WHAT YOU SHOULD DO: If a line in the records below contains the word "close", copy it.

Collected data:
-*-

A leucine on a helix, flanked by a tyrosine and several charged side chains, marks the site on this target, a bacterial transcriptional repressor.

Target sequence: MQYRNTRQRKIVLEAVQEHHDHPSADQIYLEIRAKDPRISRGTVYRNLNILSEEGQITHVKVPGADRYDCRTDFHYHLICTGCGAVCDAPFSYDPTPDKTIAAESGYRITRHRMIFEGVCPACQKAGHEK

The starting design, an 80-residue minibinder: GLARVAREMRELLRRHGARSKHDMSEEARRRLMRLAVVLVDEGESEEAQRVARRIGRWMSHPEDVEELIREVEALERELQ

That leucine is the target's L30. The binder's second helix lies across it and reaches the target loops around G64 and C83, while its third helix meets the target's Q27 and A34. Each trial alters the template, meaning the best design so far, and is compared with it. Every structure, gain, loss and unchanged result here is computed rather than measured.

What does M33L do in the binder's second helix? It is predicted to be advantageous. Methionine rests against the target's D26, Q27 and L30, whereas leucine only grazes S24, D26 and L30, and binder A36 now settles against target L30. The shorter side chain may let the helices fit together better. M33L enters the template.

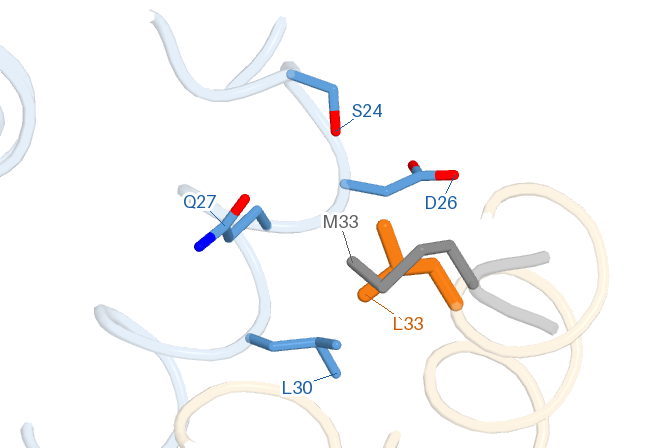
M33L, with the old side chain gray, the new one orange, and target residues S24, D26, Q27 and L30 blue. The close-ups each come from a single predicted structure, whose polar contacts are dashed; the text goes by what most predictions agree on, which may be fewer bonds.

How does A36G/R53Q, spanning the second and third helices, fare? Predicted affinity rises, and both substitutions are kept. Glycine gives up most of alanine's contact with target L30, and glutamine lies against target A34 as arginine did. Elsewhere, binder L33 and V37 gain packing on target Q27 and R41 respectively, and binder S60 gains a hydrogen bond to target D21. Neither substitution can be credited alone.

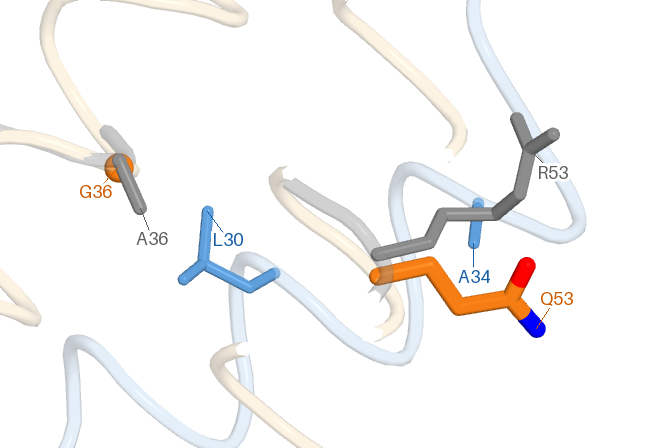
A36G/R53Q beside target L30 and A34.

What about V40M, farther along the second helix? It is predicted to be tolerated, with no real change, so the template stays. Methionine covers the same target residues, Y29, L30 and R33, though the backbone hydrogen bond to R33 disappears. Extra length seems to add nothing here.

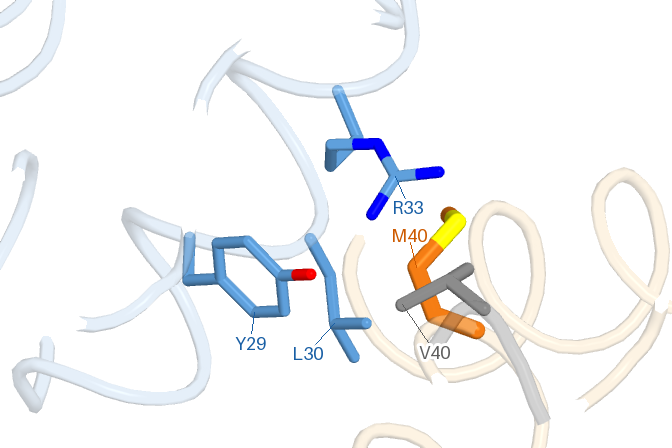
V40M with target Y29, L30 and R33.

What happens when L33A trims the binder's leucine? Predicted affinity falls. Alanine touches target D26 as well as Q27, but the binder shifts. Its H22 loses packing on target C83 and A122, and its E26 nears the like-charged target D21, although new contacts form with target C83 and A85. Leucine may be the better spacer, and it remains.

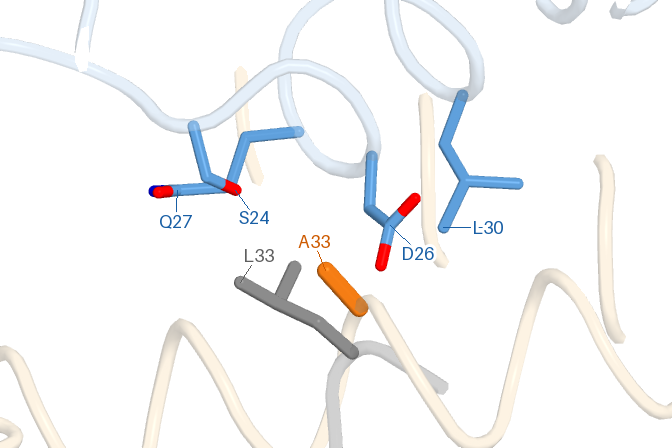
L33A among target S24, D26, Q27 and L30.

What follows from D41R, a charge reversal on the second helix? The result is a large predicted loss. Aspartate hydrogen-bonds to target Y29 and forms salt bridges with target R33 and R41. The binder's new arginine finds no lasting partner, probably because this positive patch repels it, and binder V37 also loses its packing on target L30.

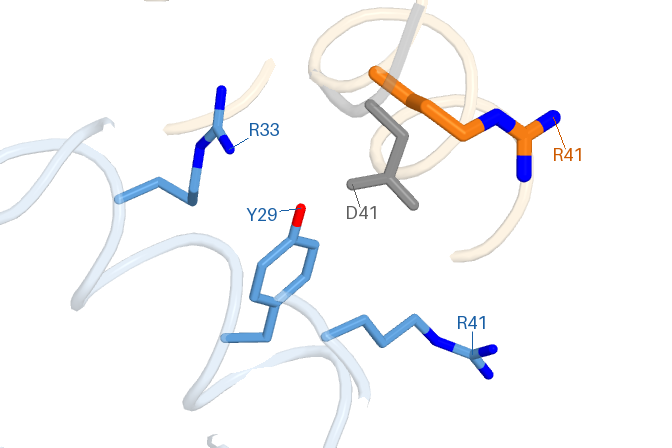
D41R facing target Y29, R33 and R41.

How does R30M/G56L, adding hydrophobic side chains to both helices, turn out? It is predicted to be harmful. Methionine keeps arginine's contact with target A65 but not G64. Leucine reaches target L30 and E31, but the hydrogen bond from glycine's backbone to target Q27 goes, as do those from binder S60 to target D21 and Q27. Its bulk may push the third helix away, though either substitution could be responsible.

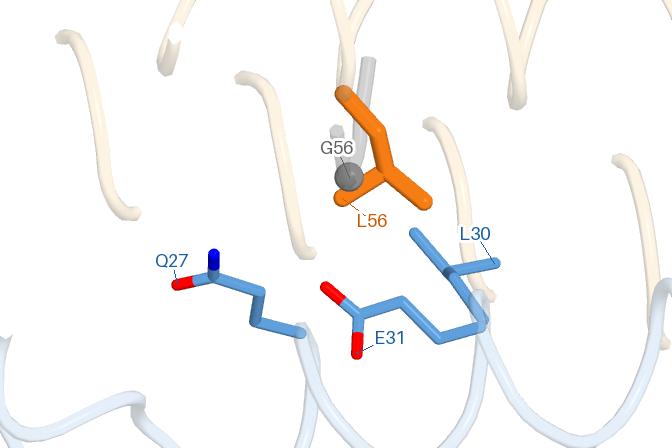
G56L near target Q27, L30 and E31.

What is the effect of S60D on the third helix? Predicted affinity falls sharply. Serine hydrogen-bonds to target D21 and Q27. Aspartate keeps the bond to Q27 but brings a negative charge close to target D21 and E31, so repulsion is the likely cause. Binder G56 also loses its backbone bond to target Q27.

-*-

ANSWER TO THIS EXERCISE:
M33L, with the old side chain gray, the new one orange, and target residues S24, D26, Q27 and L30 blue. The close-ups each come from a single predicted structure, whose polar contacts are dashed; the text goes by what most predictions agree on, which may be fewer bonds.
What is the effect of S60D on the third helix? Predicted affinity falls sharply. Serine hydrogen-bonds to target D21 and Q27. Aspartate keeps the bond to Q27 but brings a negative charge close to target D21 and E31, so repulsion is the likely cause. Binder G56 also loses its backbone bond to target Q27.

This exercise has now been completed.